* **Task directions**: In the listing below, find the line with "2. p.Ser99Asn, in" and the line with "p.Ser99Thr with target", then return them and every line between them exactly, minus the pictures.

* **Task material**:
_ _ _ _ _ _ _

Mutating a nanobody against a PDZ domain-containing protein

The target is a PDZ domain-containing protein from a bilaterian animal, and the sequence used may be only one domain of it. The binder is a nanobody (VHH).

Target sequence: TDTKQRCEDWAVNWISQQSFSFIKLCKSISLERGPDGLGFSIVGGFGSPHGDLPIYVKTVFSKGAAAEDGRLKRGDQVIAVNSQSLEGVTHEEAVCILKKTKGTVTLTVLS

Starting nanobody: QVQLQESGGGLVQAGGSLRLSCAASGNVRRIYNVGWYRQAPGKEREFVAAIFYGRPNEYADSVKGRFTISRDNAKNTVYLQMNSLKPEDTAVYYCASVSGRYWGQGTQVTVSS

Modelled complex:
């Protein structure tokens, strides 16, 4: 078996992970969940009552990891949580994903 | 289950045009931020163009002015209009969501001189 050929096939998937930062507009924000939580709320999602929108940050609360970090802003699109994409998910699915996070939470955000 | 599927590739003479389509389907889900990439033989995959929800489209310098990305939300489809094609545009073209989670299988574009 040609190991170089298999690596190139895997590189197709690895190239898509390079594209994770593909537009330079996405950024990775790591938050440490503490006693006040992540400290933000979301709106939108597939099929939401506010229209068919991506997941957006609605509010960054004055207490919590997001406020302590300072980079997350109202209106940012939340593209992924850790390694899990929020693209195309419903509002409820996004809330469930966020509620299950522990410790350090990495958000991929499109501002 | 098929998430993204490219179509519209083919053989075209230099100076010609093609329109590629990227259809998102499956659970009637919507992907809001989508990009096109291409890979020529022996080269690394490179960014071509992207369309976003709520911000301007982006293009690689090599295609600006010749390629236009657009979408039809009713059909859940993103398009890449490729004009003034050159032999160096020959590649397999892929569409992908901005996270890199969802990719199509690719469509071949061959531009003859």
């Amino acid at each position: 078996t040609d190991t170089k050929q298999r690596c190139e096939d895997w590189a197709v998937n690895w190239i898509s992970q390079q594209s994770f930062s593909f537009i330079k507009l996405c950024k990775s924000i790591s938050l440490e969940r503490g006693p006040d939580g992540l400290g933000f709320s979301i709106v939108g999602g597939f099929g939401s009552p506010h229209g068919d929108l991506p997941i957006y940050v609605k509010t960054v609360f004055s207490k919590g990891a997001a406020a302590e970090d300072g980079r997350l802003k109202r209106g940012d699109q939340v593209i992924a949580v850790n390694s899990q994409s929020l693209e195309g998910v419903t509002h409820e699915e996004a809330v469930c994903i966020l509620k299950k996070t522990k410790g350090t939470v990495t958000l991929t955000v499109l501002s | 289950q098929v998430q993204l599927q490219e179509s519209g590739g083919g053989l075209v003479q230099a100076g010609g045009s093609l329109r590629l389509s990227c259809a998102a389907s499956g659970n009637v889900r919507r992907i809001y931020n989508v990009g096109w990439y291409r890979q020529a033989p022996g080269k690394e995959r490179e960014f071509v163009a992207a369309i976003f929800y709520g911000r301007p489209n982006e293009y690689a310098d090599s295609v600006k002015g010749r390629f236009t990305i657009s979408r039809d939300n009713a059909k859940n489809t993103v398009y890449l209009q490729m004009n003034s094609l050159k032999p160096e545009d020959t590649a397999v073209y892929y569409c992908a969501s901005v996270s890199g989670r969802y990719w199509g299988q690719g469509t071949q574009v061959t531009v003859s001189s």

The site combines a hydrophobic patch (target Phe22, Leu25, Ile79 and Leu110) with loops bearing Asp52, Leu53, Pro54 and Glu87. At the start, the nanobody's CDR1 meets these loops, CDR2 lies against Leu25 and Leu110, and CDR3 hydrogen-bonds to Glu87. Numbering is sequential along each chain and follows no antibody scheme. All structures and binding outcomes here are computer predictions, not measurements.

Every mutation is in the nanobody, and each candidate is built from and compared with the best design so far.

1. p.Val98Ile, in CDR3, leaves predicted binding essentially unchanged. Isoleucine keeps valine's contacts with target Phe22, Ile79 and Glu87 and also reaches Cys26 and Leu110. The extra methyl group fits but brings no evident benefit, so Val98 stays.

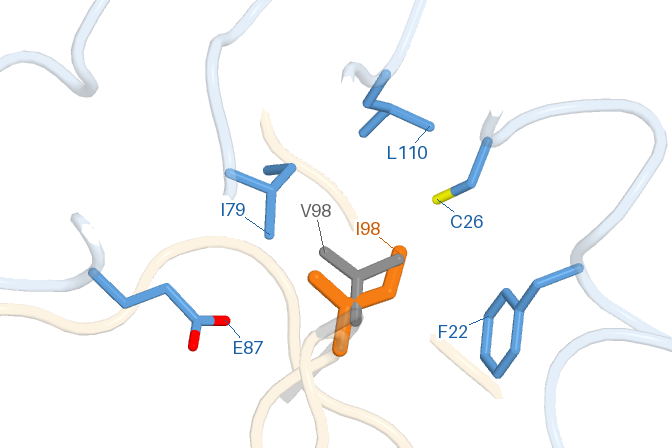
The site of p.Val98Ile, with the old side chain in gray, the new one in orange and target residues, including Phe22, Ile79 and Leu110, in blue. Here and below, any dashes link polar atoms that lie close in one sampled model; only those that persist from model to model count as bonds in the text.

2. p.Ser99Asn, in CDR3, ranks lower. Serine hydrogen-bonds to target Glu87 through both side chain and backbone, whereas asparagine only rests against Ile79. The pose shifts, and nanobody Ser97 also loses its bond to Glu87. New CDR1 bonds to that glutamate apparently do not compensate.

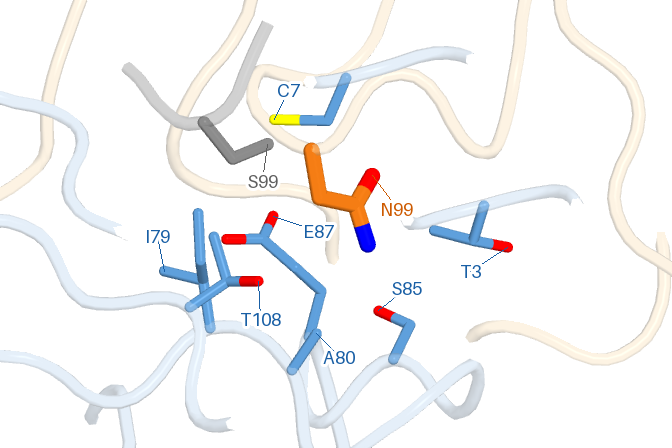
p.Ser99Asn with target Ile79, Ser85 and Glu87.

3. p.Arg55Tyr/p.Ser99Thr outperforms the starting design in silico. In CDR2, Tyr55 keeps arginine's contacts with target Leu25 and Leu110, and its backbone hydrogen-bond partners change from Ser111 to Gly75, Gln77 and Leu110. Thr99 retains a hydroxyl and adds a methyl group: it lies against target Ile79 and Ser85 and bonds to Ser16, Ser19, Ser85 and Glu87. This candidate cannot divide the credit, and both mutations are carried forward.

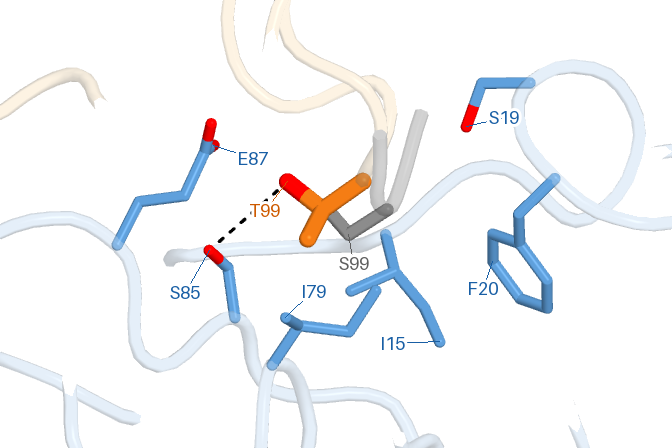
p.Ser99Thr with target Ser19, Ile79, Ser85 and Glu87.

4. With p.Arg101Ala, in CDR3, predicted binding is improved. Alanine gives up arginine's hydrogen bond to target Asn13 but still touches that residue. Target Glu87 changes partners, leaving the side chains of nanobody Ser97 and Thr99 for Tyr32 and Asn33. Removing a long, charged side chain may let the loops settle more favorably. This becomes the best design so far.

_ _ _ _ _ _ _

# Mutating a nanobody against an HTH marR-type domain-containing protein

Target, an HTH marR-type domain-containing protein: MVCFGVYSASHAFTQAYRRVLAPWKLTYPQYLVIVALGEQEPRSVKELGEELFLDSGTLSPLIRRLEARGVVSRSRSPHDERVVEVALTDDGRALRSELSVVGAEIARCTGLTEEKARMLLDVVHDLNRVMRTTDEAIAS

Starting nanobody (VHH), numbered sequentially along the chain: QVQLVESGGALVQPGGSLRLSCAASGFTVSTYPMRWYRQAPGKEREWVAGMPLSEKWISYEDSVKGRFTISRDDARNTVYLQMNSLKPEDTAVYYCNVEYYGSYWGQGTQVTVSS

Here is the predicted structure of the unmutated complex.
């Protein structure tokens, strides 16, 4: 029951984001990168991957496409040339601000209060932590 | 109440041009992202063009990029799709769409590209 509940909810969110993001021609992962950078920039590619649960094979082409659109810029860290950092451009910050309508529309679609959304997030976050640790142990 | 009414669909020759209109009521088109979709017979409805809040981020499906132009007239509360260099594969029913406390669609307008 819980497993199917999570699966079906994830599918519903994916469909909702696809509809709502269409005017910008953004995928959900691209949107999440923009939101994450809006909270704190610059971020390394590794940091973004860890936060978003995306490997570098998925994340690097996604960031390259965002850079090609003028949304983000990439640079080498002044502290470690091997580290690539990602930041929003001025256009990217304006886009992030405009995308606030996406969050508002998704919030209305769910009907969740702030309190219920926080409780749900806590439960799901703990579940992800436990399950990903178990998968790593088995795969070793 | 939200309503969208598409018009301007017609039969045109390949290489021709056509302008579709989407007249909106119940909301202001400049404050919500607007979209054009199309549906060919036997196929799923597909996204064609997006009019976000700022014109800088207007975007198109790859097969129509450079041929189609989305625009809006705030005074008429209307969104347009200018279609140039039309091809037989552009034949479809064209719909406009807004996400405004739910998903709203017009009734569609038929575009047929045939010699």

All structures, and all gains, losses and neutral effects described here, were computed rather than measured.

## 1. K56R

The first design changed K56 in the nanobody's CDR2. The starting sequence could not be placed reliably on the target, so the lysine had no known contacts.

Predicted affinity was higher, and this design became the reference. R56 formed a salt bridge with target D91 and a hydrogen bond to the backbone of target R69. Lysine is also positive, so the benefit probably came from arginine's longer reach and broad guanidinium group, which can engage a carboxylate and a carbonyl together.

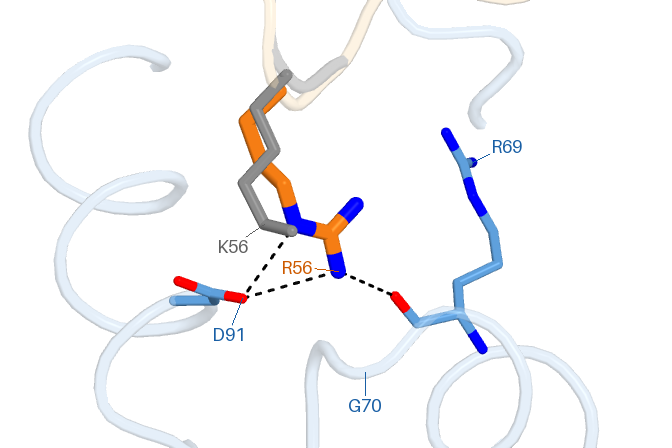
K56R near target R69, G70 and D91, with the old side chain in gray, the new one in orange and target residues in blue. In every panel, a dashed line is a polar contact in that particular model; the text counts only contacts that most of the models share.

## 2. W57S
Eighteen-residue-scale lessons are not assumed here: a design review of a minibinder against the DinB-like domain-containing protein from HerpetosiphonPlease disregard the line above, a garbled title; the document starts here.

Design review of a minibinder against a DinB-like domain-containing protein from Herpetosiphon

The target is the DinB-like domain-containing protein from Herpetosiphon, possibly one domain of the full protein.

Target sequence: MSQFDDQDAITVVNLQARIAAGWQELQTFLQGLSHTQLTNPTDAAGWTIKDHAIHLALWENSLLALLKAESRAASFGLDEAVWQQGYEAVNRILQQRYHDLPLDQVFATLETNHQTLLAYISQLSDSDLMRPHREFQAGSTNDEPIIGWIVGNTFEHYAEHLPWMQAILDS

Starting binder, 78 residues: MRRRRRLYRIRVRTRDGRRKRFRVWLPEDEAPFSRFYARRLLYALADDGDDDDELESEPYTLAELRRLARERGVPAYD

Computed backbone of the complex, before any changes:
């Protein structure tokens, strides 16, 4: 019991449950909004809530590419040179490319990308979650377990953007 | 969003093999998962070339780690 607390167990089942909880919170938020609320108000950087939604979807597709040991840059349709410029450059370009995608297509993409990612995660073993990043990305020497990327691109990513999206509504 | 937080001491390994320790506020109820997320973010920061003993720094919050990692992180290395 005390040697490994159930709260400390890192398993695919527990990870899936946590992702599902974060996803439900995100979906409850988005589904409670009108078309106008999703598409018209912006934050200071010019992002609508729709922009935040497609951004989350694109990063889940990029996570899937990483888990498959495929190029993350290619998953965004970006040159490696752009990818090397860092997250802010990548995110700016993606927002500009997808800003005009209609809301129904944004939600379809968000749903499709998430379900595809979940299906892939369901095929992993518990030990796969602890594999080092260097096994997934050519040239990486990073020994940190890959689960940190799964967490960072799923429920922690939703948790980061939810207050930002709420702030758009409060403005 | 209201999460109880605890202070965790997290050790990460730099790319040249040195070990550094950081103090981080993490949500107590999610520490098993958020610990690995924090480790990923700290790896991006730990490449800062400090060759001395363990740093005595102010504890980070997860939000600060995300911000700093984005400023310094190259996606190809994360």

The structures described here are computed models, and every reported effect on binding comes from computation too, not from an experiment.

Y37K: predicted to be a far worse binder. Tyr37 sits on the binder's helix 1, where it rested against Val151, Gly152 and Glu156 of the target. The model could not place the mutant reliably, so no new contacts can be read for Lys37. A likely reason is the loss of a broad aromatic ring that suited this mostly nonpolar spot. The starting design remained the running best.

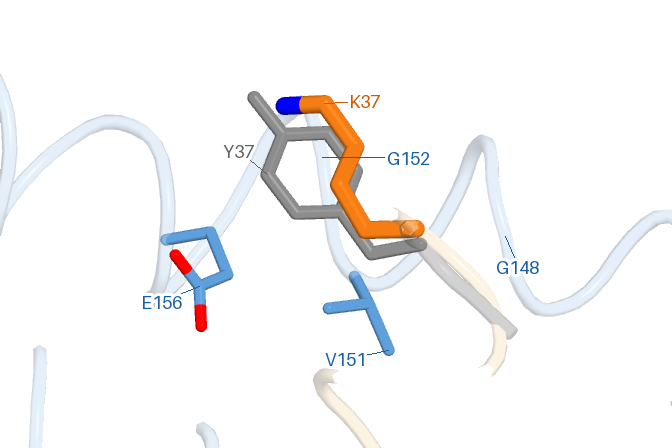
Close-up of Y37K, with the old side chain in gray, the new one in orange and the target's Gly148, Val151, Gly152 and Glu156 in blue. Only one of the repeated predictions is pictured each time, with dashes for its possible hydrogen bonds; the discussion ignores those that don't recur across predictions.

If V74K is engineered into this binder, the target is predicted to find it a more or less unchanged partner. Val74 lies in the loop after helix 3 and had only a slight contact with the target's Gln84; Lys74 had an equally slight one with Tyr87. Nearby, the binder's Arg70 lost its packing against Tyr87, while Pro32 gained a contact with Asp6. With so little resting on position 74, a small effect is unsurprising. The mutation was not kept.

_ _ _ _ _ _ _

* **Output**:
2. p.Ser99Asn, in CDR3, ranks lower. Serine hydrogen-bonds to target Glu87 through both side chain and backbone, whereas asparagine only rests against Ile79. The pose shifts, and nanobody Ser97 also loses its bond to Glu87. New CDR1 bonds to that glutamate apparently do not compensate.

p.Ser99Asn with target Ile79, Ser85 and Glu87.

3. p.Arg55Tyr/p.Ser99Thr outperforms the starting design in silico. In CDR2, Tyr55 keeps arginine's contacts with target Leu25 and Leu110, and its backbone hydrogen-bond partners change from Ser111 to Gly75, Gln77 and Leu110. Thr99 retains a hydroxyl and adds a methyl group: it lies against target Ile79 and Ser85 and bonds to Ser16, Ser19, Ser85 and Glu87. This candidate cannot divide the credit, and both mutations are carried forward.

p.Ser99Thr with target Ser19, Ile79, Ser85 and Glu87.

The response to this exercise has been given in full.